What this shepherd prophet was proclaiming was a religion in which burnt-offerings, or sacrificial ceremonies of any kind had little or no place, but which expressed itself in justice and righteousness toward one's fellow men. What Jehovah wants is not sacrifices at all, he said, but to stop cheating the poor: to throw away your false balances, and set free the slave.

=Amos' dire forebodings.=--In many addresses, as reported in the book which bears his name, with bitter and thrilling eloquence Amos tried to drive home this great message to the hearts of his fellow countrymen. He warned them that unless they heeded, disaster would come to the nation. For as surely as Jehovah demanded justice, so surely would he punish injustice. Terrible are his pictures of the calamities with which the guilty Israelites would be visited. Nor did he appeal wholly to fear. There is now and then a pleading note in Amos. Honest and burning indignation and threats are indeed most common in the pages of his book; yet listen to this:

="Thus the Lord God showed me: and, behold, he formed locusts in the beginning of the shooting up of the latter growth ... and ... when they made an end of eating the grass of the land, then I said, O Lord God, forgive, I beseech thee: how shall Jacob stand? for he is small."=

There speaks the shepherd pleading for his little sheep--"How can Jacob stand, for he is small?"

THE RESULTS OF AMOS' WORDS

Amos' mission to the northern kingdom seemed to be a failure. He had come up from his sheep tending, in his home in Tekoa, in Judah, because he felt burning within him a message for his people. But he soon went home. The chief priest at Bethel drove him out. And apparently the people did not care. No doubt even the poor people in whose cause Amos had so eloquently spoken were shocked by his words. "What, are not our sacrifices holy and pleasing to Jehovah? Would he have us stop offering up burnt-offerings? That is almost blasphemous."

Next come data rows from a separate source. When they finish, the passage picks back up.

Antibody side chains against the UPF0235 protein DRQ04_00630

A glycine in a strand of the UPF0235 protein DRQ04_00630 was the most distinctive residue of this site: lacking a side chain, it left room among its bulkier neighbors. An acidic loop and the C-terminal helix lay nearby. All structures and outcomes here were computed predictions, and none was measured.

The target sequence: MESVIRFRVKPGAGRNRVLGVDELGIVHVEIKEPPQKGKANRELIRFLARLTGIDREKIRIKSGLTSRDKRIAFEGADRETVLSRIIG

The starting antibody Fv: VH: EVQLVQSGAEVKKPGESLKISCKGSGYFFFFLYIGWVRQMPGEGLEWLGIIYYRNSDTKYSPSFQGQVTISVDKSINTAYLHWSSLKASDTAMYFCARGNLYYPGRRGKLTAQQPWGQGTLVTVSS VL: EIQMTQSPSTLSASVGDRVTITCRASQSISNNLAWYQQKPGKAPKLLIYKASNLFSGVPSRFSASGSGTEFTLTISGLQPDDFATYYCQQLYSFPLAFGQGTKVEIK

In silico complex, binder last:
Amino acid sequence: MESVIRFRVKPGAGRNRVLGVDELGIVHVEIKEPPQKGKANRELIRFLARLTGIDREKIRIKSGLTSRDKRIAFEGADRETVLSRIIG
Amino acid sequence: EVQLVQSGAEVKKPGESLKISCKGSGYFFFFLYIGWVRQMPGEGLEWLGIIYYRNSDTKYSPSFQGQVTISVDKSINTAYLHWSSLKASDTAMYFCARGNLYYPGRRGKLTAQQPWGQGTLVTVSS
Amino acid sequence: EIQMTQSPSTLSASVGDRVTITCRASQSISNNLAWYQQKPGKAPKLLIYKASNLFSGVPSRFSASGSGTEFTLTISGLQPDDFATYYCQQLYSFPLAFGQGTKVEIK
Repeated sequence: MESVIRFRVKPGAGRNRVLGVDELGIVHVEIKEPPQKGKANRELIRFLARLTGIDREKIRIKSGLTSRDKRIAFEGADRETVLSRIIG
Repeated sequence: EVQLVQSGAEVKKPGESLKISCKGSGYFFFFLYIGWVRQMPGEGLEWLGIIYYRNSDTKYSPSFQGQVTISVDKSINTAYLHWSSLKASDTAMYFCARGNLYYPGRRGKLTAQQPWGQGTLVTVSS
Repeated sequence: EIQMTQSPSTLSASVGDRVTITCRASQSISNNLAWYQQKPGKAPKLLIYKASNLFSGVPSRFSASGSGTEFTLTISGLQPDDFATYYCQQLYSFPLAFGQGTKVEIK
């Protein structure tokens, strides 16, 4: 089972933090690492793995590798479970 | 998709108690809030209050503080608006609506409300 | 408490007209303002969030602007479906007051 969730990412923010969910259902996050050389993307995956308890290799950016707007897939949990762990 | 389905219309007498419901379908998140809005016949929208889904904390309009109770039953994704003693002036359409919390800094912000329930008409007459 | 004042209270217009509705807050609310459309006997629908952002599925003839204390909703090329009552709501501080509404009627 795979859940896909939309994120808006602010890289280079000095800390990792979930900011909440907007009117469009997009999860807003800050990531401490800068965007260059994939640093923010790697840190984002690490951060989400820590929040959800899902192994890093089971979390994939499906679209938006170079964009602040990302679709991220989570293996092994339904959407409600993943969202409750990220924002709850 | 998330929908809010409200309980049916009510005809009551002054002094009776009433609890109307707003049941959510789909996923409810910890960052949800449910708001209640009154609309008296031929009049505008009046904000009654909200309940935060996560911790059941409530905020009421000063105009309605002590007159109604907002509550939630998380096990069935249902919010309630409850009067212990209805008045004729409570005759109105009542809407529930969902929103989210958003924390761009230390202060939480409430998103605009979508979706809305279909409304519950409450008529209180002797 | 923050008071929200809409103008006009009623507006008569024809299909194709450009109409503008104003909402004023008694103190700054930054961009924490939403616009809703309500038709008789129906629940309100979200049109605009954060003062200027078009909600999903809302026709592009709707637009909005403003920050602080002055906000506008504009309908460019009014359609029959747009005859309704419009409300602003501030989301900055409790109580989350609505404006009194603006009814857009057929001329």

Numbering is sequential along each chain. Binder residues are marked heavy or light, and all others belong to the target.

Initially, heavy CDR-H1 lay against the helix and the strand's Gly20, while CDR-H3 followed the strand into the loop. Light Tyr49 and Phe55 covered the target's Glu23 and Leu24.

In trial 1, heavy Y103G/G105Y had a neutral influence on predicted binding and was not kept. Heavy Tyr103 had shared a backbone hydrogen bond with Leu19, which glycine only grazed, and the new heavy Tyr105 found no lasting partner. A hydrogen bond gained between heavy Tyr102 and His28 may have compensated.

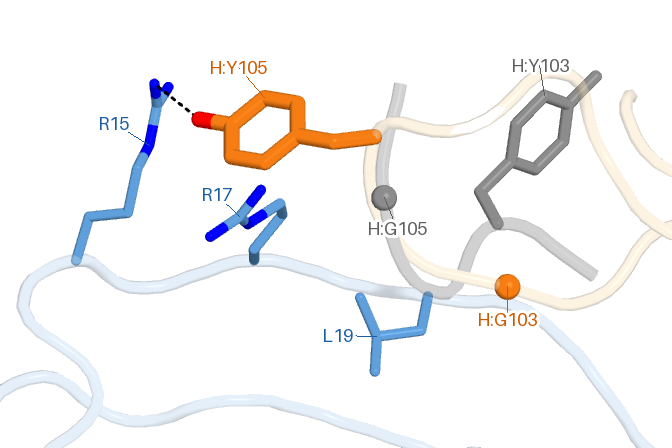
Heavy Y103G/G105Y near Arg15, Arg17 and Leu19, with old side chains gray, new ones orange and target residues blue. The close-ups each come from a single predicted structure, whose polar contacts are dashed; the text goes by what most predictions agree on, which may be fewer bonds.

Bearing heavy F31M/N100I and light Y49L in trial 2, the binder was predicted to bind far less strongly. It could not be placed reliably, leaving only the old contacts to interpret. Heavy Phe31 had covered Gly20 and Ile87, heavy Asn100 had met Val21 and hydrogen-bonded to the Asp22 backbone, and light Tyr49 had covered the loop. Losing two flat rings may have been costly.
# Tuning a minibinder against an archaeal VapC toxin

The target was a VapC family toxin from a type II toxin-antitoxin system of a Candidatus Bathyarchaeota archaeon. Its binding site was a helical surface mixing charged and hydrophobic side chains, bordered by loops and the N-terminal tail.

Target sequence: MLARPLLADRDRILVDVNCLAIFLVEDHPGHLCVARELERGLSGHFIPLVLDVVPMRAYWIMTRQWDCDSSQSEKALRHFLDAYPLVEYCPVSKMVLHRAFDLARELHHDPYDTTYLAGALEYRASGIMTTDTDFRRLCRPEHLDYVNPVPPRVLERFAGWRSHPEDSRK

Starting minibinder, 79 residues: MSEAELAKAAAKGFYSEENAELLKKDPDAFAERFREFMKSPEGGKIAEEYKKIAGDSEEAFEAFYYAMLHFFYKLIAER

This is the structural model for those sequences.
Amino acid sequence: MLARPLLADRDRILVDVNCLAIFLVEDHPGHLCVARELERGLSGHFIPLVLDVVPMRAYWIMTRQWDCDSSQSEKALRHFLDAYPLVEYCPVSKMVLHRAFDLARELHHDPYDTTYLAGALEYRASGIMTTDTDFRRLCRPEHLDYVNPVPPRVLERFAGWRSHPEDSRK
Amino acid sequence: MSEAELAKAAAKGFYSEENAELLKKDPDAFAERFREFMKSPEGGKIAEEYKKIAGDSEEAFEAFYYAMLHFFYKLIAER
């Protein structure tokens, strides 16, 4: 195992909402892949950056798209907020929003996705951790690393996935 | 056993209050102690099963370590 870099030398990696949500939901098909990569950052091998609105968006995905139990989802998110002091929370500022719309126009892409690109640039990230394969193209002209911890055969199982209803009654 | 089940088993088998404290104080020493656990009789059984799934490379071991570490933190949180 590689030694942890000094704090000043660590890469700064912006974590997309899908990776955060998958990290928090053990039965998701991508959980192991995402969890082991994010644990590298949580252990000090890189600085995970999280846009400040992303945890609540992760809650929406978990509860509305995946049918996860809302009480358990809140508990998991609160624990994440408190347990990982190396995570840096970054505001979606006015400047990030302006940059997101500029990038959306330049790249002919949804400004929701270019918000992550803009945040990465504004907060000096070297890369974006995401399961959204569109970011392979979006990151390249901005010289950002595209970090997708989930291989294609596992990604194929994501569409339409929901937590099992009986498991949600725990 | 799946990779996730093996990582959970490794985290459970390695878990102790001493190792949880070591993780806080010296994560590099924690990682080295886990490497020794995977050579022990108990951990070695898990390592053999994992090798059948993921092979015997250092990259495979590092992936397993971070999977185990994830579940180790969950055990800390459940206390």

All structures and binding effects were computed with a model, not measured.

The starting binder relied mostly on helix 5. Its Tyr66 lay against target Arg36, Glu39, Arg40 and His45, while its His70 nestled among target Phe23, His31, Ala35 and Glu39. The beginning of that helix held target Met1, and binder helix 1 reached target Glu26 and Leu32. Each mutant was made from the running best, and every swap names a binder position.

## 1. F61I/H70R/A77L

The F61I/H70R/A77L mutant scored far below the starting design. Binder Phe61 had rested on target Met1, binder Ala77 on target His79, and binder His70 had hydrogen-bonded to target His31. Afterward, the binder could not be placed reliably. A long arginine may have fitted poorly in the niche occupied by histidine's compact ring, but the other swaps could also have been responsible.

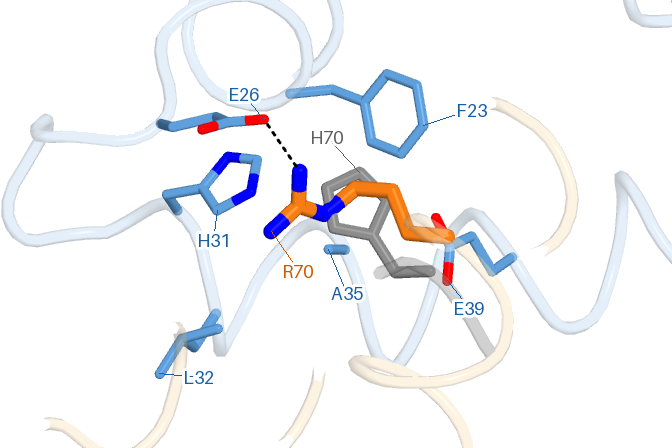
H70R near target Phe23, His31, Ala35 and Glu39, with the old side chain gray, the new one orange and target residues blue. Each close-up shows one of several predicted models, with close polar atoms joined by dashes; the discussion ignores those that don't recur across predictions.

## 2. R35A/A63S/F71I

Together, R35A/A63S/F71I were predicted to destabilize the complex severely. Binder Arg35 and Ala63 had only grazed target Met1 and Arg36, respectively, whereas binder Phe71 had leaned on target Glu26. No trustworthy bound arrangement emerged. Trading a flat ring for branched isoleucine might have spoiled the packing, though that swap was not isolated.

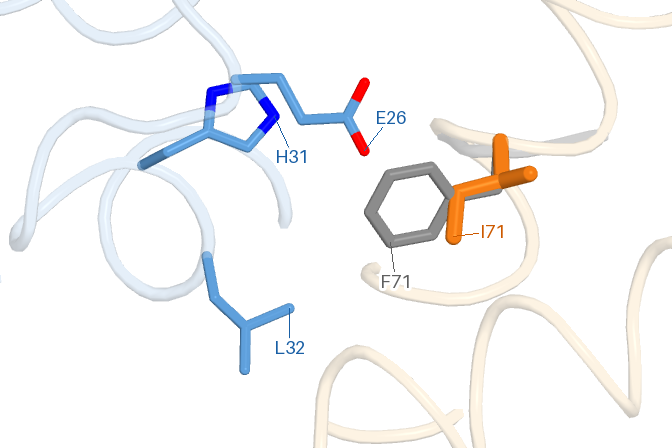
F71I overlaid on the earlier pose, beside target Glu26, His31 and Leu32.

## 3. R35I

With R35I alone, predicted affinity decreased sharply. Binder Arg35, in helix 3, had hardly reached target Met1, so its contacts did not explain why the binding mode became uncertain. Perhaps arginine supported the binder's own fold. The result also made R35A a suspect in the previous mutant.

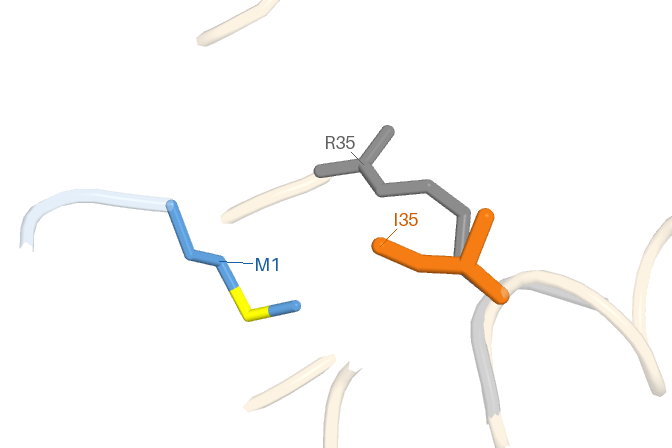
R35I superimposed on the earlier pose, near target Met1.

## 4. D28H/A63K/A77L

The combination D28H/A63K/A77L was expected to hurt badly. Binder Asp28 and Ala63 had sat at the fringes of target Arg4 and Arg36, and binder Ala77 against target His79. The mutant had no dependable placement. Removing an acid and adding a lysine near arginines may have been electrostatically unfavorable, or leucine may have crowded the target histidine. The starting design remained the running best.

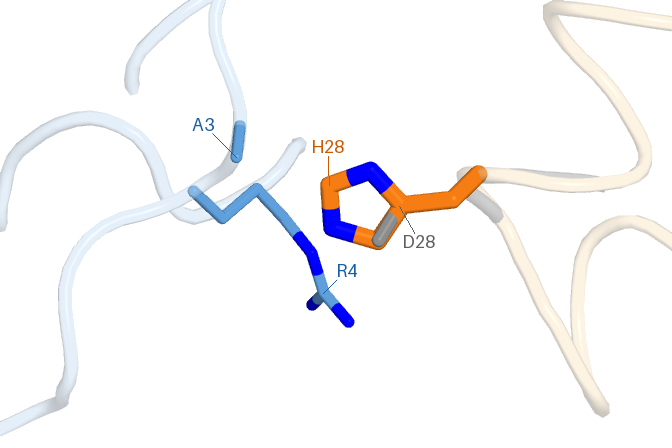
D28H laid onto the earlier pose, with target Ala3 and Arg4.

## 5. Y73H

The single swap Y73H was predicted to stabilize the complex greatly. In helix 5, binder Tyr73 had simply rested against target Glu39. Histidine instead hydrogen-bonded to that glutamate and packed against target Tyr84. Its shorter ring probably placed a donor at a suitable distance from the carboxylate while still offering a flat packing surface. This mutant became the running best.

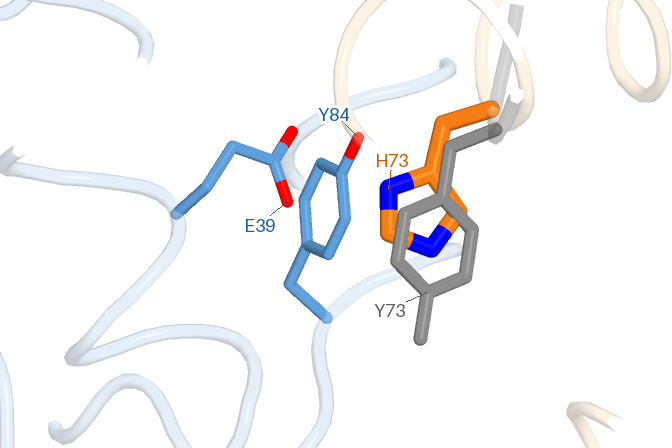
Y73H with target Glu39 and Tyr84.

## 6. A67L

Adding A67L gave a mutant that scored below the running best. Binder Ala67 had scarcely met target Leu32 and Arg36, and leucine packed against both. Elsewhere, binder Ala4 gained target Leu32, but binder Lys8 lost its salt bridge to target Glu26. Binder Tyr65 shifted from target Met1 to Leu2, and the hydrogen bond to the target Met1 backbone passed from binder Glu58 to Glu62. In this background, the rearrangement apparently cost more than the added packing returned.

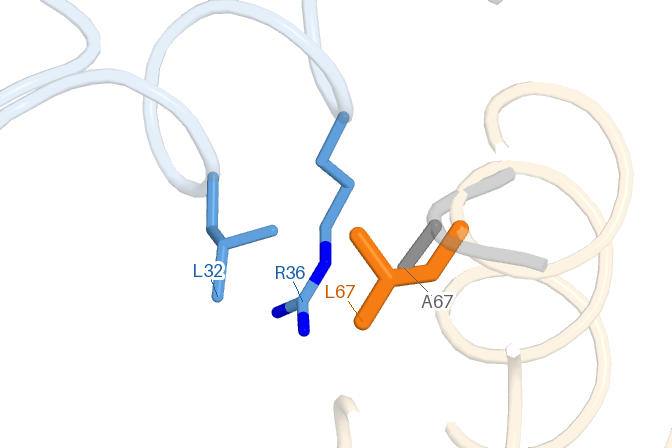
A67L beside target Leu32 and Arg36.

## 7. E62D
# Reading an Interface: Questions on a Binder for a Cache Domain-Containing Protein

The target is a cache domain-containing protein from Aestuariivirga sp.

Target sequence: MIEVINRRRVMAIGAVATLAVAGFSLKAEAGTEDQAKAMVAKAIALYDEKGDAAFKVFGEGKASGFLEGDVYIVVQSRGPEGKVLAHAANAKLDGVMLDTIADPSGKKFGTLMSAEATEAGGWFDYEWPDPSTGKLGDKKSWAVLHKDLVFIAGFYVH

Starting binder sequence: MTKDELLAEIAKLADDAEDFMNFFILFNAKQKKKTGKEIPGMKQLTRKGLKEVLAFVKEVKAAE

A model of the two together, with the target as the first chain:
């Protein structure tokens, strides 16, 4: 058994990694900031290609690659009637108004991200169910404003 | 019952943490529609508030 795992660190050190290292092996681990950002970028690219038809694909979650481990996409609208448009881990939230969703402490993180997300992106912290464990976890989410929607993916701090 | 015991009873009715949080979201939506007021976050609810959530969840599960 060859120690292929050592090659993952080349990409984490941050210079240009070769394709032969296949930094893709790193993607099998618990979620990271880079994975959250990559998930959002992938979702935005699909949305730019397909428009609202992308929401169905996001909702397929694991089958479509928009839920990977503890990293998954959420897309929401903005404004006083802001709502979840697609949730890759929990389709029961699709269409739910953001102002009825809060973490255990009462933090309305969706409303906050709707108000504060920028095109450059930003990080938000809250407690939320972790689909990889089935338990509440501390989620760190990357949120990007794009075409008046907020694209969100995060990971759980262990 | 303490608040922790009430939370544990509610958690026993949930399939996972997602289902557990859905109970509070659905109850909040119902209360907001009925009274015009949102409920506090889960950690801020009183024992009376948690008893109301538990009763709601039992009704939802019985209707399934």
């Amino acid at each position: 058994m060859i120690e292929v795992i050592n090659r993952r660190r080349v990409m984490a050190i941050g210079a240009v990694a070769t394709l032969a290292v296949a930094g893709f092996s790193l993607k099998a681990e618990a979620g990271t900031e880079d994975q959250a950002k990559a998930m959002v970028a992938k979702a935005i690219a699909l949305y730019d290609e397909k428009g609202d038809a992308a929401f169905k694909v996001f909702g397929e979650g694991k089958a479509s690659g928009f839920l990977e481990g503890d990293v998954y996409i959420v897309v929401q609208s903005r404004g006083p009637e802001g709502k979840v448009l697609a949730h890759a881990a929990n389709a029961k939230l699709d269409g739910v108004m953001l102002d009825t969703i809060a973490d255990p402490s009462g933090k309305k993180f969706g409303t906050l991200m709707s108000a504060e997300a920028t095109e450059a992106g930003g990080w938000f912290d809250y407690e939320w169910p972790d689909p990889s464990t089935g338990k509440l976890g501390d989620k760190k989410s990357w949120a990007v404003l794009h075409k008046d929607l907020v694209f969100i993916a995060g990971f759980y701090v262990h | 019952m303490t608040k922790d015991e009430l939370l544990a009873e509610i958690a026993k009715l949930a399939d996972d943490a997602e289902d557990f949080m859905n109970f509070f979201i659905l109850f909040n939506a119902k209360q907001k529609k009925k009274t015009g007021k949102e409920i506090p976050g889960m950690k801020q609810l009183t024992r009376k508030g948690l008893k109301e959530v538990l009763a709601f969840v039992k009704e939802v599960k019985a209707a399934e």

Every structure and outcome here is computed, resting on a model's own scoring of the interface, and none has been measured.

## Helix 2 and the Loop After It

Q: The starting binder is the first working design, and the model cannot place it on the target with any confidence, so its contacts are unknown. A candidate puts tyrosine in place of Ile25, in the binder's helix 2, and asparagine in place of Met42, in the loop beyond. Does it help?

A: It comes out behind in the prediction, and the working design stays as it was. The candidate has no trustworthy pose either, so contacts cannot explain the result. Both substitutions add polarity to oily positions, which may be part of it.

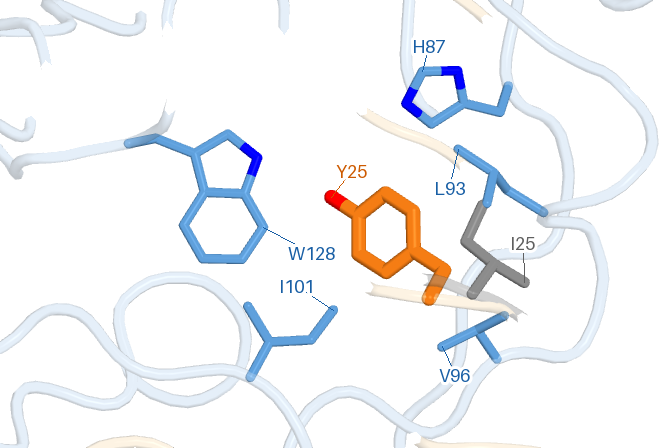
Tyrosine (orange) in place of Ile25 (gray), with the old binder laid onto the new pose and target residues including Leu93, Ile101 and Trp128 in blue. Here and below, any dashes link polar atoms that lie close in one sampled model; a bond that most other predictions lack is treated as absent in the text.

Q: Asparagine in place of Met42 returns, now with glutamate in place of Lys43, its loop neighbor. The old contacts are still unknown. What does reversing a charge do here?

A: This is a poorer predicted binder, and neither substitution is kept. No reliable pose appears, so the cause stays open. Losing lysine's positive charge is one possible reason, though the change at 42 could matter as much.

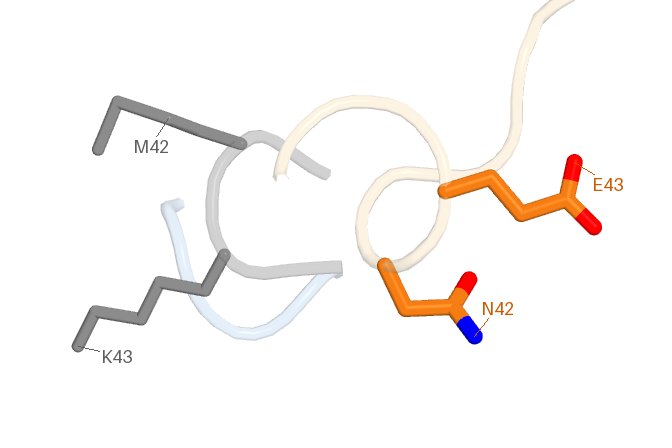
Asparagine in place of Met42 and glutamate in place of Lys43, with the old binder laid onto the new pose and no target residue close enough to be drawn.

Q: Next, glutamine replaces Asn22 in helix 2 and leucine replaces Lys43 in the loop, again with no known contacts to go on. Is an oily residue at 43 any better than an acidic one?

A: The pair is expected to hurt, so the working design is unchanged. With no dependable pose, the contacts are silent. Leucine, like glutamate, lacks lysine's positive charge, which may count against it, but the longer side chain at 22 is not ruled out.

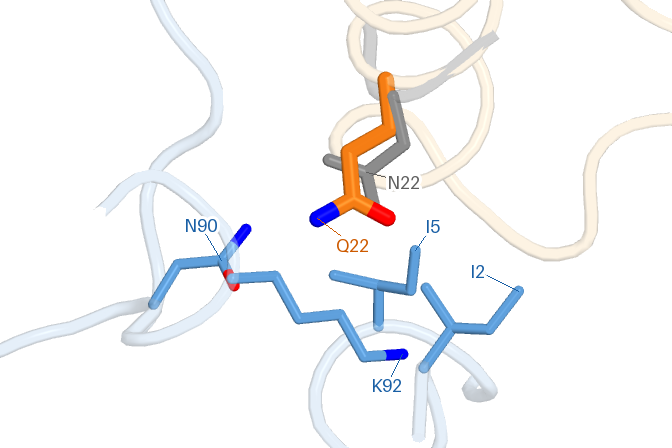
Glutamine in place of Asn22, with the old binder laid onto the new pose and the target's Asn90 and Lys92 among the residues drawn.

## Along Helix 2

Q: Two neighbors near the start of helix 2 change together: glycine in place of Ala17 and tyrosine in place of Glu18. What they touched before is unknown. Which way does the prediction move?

=Bread upon the waters.=--Yet there were some who listened. And the proof is found in the existence of the book of Amos in the Bible. Some one cared enough to preserve and copy the first manuscript of Amos' sermons and to make still other copies. Another proof is the fact that within that same century three other supremely great religious teachers caught up his great idea of a new kind of religion and repeated it in new and wonderfully convincing ways. Of these other prophets we shall learn more in the chapters to follow.

STUDY TOPICS

1. Glance over the book of Leviticus, also the latter part of Exodus, and the book of Numbers. How important did the Hebrews evidently consider the carrying out of sacrifices?

2. Look up in the Bible dictionary Jeroboam II and Amos. Find out more (1) about the times in which Amos lived and (2) about his personal history and character.

3. Read as much as you can in the book of Amos: chapters 1 and 2 and 7 and 8 are most important for our study.

4. Are religious ceremonies ever substituted to-day for the religion of justice and right? If so, explain how.